Tudo é importante e merece celebração. Mas as concessionárias, que são empresas privadas e portanto pensam melhor do que as administrações públicas, sujeitas ao interesse imediato da eleição e da transitoriedade das gestões, precisam estar atentas.

Estamos imersos em plena 4ª Revolução Industrial. Somos dominados pelos algoritmos. O Watson, da IBM, não é apenas um supercomputador. É uma plataforma de serviços que já transformou a realidade e continuará a fazê-lo com velocidade cada vez maior. Estamos preparados para o amanhã?

Um amanhã que está sendo bem planejado em outros hemisférios. A China teve um desenvolvimento recorde e está cuidando melhor do seu ambiente.

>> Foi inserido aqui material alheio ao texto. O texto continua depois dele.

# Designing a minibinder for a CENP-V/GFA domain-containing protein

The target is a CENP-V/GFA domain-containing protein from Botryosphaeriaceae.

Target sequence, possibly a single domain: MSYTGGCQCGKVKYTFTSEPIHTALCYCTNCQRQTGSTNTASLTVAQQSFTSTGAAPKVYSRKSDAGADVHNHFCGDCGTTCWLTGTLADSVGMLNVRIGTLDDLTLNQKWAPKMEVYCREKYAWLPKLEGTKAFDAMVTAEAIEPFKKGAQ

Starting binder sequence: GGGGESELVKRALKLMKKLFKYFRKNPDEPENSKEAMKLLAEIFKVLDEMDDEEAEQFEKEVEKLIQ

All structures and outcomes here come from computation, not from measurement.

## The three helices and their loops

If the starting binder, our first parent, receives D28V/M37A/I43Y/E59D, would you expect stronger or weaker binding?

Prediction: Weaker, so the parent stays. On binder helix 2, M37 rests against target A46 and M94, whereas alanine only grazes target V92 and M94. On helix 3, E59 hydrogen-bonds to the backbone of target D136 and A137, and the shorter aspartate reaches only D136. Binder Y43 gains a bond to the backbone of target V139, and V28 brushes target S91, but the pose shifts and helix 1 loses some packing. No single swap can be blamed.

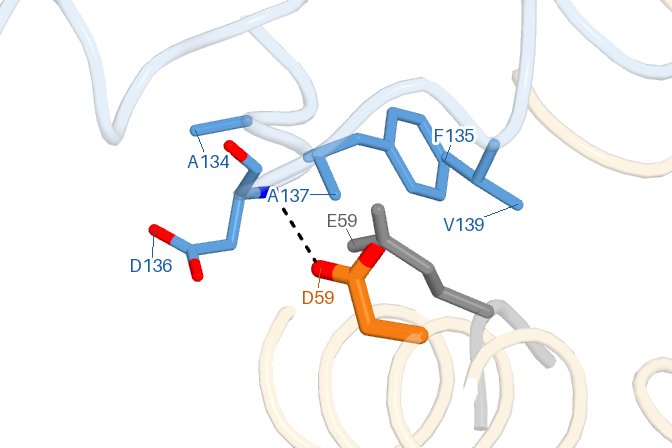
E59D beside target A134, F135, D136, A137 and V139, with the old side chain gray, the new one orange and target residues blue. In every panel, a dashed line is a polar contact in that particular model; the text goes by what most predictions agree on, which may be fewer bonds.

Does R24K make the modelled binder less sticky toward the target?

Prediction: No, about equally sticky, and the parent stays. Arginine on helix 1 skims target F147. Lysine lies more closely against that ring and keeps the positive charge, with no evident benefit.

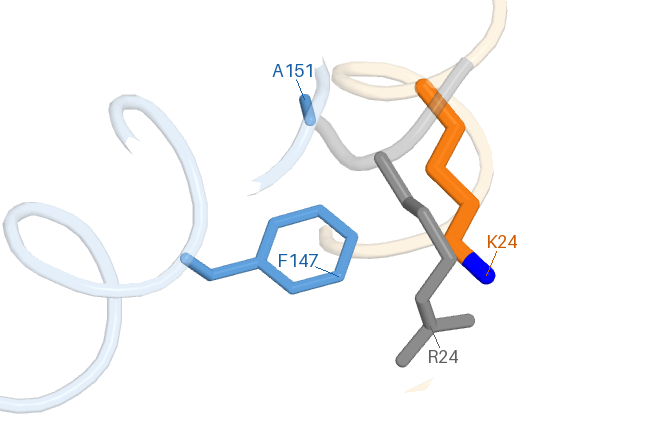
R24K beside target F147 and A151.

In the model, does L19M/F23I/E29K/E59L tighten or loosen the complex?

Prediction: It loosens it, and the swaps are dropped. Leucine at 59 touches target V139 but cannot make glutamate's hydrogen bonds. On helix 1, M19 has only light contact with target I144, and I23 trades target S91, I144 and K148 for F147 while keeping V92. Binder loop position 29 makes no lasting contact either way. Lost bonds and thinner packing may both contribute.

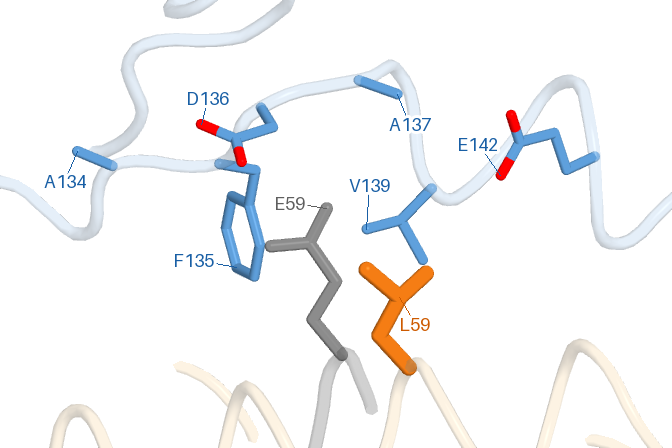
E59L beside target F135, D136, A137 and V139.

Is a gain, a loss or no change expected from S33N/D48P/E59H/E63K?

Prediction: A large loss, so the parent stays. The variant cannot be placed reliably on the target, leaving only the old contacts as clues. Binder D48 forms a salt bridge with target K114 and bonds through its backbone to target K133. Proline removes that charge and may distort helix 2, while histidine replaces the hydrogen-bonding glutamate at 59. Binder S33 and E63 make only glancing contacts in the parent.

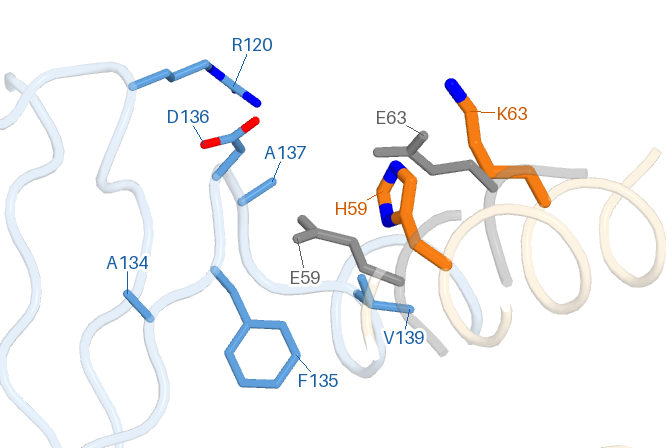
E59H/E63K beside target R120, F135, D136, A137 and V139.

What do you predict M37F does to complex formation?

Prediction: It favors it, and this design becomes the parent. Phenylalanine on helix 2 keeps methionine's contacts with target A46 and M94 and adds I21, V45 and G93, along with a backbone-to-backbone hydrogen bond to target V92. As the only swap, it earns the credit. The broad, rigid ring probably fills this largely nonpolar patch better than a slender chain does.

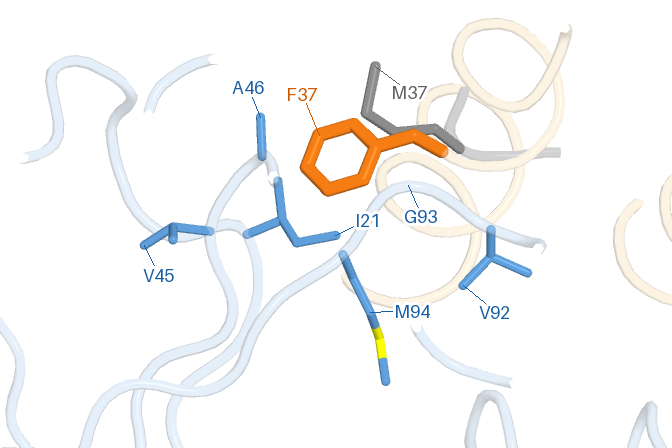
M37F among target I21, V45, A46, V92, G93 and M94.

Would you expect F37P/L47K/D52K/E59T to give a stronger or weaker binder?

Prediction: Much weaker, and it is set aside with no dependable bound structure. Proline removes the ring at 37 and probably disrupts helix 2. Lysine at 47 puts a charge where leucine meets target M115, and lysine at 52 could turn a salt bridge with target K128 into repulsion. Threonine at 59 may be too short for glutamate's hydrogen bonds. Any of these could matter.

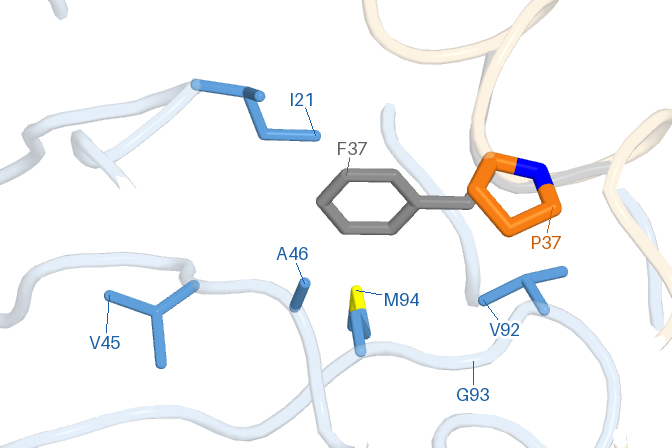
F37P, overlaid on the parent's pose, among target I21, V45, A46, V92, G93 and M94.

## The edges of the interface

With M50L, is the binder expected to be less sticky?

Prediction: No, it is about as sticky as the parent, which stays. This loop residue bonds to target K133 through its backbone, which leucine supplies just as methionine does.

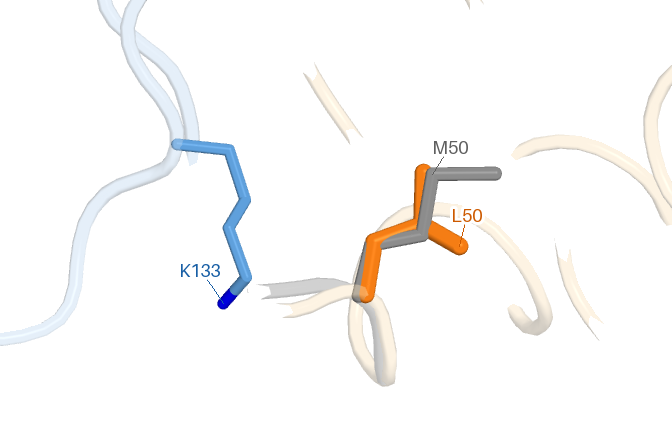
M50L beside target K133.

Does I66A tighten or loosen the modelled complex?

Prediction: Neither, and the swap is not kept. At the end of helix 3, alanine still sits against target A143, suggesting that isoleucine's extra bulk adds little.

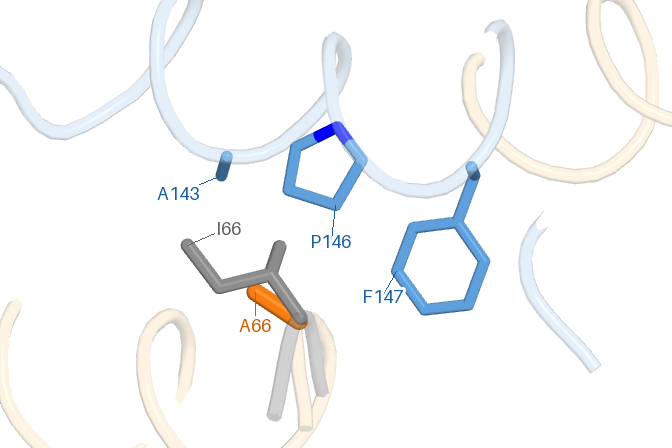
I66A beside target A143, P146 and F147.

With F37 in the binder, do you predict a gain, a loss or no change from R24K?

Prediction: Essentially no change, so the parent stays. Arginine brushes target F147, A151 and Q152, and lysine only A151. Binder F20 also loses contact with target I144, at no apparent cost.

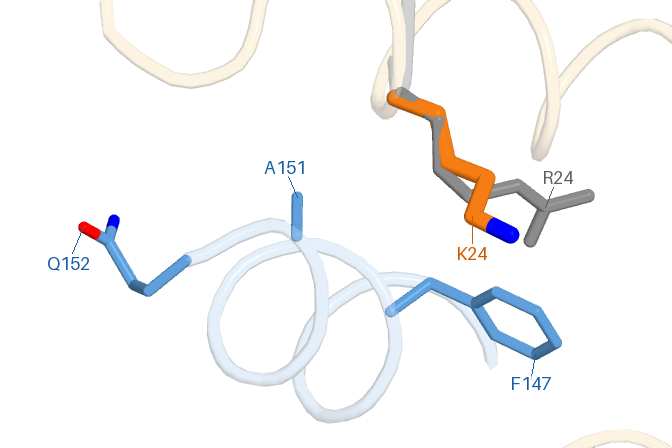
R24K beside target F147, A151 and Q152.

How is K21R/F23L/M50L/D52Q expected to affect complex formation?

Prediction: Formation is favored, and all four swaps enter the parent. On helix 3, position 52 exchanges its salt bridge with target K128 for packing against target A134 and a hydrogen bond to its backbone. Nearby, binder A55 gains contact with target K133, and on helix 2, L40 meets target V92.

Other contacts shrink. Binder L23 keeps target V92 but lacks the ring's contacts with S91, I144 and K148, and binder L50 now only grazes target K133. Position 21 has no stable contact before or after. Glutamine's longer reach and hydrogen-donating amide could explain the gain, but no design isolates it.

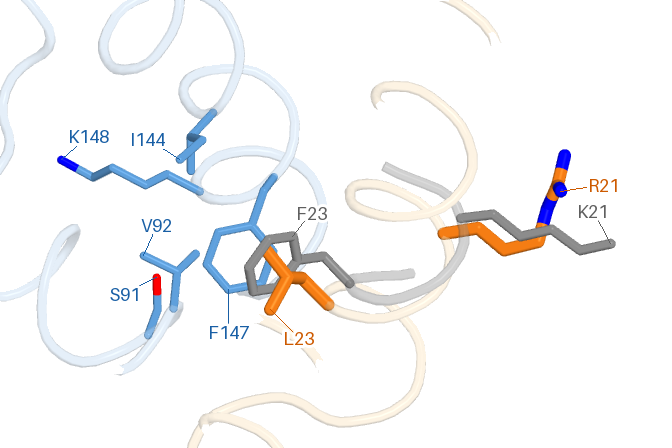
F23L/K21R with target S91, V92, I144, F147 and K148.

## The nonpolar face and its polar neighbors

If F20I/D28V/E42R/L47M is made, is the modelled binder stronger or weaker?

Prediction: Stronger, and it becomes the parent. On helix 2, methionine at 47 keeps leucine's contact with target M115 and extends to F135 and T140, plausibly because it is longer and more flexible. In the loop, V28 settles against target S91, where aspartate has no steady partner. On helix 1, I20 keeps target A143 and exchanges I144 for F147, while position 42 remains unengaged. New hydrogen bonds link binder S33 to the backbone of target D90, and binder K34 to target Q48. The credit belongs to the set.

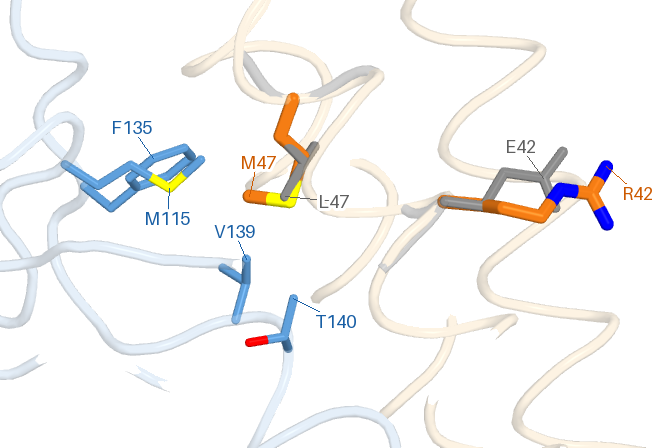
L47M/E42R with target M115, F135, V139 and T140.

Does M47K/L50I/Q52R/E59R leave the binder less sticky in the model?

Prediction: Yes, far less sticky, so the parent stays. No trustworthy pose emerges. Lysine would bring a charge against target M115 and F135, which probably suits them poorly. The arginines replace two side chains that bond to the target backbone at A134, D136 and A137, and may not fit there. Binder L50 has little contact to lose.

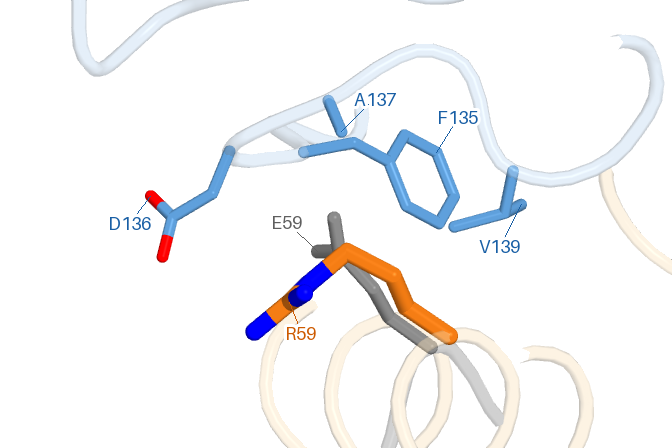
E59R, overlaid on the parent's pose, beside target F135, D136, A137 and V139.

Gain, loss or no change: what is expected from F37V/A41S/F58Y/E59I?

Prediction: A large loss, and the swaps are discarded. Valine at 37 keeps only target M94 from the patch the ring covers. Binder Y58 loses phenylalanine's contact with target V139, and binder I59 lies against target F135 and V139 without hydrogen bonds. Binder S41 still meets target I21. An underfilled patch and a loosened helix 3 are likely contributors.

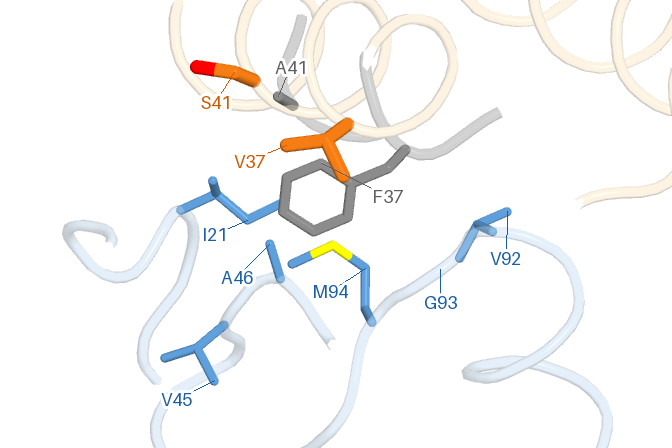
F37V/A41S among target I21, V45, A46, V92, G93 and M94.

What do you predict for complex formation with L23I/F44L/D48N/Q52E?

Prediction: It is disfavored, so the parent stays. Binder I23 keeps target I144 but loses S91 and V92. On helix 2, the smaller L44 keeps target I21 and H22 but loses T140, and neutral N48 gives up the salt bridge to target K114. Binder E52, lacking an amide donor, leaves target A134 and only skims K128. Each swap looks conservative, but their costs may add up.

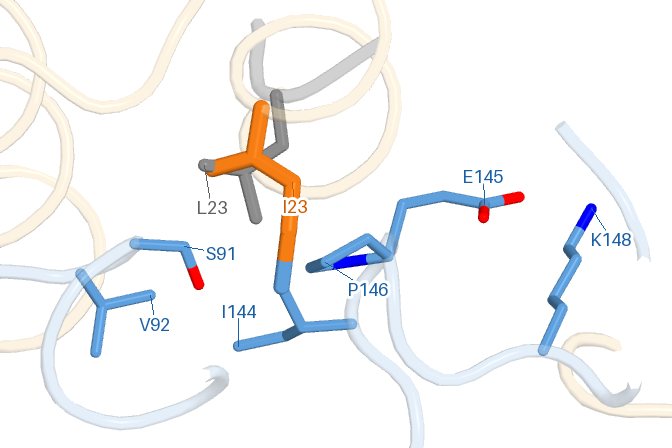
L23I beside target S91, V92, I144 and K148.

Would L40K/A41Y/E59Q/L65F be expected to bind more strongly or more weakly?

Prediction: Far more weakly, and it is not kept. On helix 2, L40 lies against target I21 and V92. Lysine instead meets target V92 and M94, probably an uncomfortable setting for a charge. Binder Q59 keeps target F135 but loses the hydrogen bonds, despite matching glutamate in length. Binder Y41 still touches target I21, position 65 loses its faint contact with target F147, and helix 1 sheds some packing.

Acelera a utilização de combustíveis sustentáveis. O mesmo ocorre na Alemanha, onde – daqui a dez anos – não se utilizará mais diesel, nem gasolina.

O veículo autônomo é uma necessidade cuja urgência precisa habitar a consciência de qualquer pessoa com responsabilidade e com poder e autoridade para mudar o lamentável quadro que é fornecido pelas estatísticas: um milhão de mortes anuais no trânsito. 99,9% das perdas no trânsito derivam de causa humana.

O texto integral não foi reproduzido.